Once you reach the line that contains "R46K/G49V alongside target", retype it and every line after it exactly, ending with the last line of the entries.

Dataset extract>
§

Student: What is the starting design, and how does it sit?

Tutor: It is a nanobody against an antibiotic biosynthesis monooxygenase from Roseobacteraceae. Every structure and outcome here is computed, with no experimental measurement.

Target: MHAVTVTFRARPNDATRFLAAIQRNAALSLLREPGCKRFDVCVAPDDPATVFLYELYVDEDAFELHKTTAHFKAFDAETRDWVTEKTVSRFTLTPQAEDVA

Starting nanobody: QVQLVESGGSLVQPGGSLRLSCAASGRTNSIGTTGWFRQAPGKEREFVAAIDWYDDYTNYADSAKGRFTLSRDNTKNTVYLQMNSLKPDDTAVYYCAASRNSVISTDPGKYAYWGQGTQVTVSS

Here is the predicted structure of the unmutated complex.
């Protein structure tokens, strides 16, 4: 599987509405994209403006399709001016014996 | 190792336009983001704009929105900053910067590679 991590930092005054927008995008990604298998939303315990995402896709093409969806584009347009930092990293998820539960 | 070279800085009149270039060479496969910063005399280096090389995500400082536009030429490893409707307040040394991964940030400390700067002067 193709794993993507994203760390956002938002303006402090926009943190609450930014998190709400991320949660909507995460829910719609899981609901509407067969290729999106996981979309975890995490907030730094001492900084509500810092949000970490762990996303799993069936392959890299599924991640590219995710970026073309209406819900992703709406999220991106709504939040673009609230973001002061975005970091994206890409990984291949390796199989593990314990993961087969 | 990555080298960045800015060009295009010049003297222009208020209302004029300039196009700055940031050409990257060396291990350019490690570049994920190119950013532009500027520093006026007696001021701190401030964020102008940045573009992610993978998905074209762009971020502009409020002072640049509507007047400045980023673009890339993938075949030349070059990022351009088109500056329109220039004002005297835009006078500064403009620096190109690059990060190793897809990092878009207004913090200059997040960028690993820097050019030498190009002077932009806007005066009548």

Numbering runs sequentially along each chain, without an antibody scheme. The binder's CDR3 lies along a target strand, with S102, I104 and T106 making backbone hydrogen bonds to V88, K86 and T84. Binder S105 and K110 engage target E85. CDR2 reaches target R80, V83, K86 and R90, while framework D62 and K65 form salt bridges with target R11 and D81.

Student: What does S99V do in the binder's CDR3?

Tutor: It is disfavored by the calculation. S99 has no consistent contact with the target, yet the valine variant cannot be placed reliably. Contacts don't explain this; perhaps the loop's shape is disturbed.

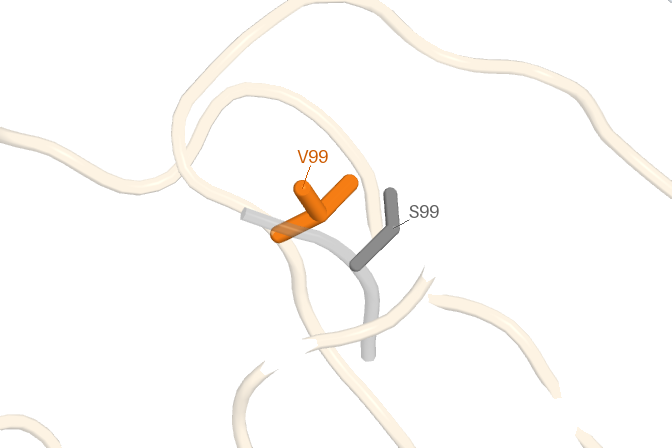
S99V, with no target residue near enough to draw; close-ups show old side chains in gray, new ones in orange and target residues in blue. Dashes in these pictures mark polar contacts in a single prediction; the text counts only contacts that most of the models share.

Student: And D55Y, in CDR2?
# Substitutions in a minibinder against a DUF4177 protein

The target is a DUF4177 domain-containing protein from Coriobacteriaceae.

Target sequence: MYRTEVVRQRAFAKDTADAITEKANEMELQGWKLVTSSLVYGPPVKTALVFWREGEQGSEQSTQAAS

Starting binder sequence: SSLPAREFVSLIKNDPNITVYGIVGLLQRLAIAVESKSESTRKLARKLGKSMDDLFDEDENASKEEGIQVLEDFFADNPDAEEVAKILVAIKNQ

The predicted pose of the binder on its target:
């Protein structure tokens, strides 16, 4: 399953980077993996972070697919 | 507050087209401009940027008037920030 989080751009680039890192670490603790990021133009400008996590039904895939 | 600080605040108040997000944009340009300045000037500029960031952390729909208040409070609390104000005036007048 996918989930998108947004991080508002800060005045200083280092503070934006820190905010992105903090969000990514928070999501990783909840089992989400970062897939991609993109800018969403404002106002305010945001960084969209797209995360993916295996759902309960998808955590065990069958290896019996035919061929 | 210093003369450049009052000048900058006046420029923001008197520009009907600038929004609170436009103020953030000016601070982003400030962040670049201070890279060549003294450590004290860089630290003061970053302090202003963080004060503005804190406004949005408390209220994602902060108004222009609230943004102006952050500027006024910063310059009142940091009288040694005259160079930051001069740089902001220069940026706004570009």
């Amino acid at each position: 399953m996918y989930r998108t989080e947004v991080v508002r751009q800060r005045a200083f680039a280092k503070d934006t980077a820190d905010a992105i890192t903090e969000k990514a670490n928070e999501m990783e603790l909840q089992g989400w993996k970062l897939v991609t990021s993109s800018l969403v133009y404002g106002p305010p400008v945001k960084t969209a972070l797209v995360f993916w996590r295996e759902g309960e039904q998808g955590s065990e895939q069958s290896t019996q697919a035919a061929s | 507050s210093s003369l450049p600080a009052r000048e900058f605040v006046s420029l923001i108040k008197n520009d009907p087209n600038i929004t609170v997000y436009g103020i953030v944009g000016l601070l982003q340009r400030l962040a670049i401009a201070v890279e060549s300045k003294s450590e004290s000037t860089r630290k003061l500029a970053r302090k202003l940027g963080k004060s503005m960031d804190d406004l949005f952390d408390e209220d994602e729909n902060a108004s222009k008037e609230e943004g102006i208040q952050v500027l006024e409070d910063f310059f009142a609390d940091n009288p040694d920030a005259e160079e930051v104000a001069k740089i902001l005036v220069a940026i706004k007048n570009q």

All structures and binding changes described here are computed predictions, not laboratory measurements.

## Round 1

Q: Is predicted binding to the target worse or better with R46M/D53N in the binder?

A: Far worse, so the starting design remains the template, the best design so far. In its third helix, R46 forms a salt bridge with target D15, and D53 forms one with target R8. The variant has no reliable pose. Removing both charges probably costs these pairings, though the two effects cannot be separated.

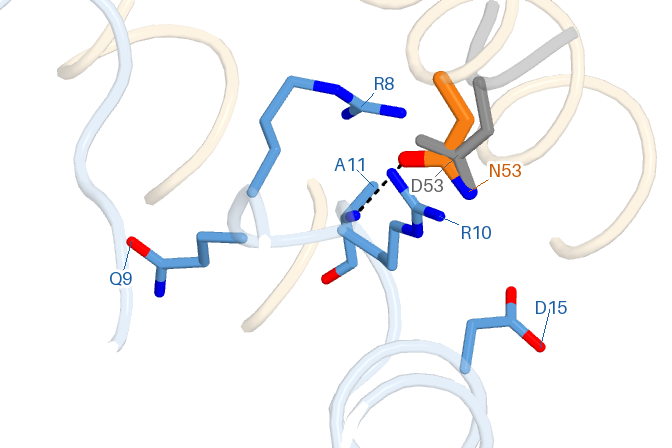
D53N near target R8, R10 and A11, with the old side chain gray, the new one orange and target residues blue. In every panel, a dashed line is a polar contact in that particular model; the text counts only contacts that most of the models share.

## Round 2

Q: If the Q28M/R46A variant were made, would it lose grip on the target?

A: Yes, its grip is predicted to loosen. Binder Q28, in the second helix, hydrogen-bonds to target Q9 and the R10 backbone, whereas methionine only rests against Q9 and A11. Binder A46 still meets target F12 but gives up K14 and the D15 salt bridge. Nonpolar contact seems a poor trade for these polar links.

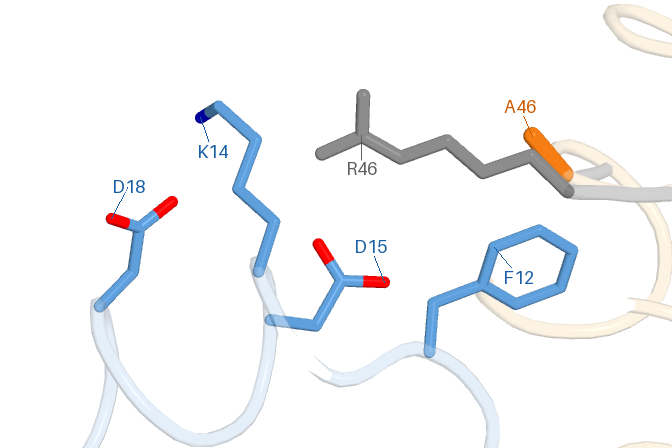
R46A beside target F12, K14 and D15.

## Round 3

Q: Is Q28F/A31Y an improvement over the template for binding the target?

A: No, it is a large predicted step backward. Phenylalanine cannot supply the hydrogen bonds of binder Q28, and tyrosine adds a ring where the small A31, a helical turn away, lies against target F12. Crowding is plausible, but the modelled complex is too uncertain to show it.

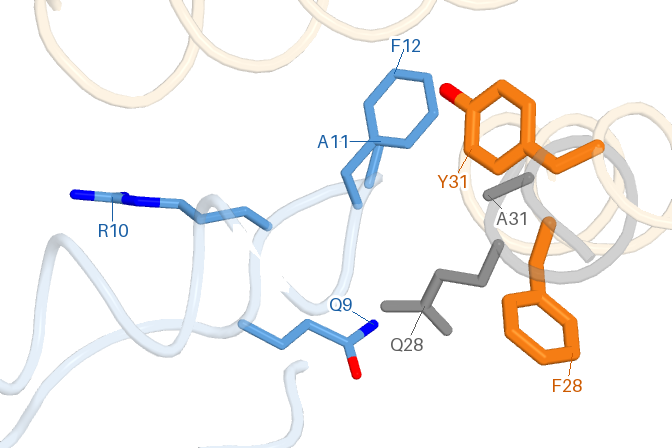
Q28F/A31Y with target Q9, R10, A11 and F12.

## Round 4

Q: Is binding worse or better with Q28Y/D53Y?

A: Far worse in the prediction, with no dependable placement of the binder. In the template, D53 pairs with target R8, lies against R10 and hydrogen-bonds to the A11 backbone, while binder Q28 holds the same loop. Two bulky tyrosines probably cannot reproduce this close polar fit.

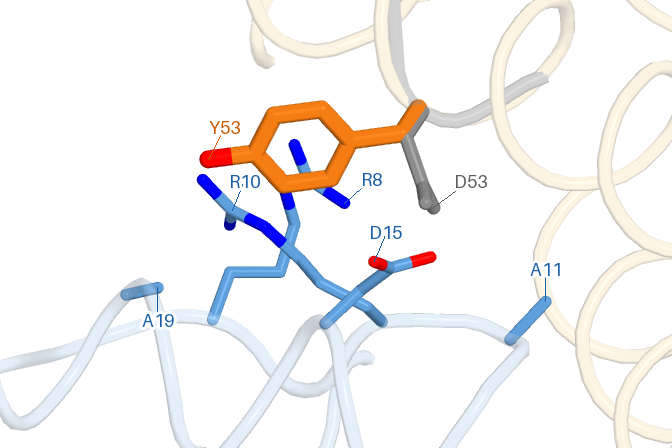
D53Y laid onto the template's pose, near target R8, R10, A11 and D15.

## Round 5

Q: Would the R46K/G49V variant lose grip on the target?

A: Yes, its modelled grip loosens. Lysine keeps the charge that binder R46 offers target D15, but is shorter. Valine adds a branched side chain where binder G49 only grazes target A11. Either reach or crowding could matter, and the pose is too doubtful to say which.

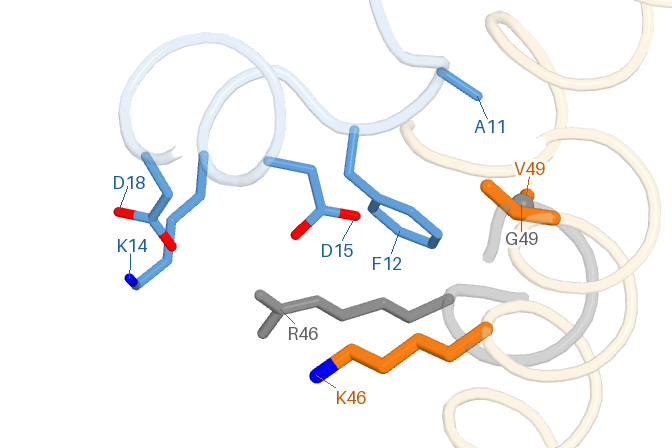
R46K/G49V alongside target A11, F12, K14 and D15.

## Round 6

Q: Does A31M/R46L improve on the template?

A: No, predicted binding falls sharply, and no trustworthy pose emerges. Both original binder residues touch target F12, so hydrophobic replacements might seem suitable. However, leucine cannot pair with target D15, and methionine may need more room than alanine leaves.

§

Result of the task>
R46K/G49V alongside target A11, F12, K14 and D15.

## Round 6

Q: Does A31M/R46L improve on the template?

A: No, predicted binding falls sharply, and no trustworthy pose emerges. Both original binder residues touch target F12, so hydrophobic replacements might seem suitable. However, leucine cannot pair with target D15, and methionine may need more room than alanine leaves.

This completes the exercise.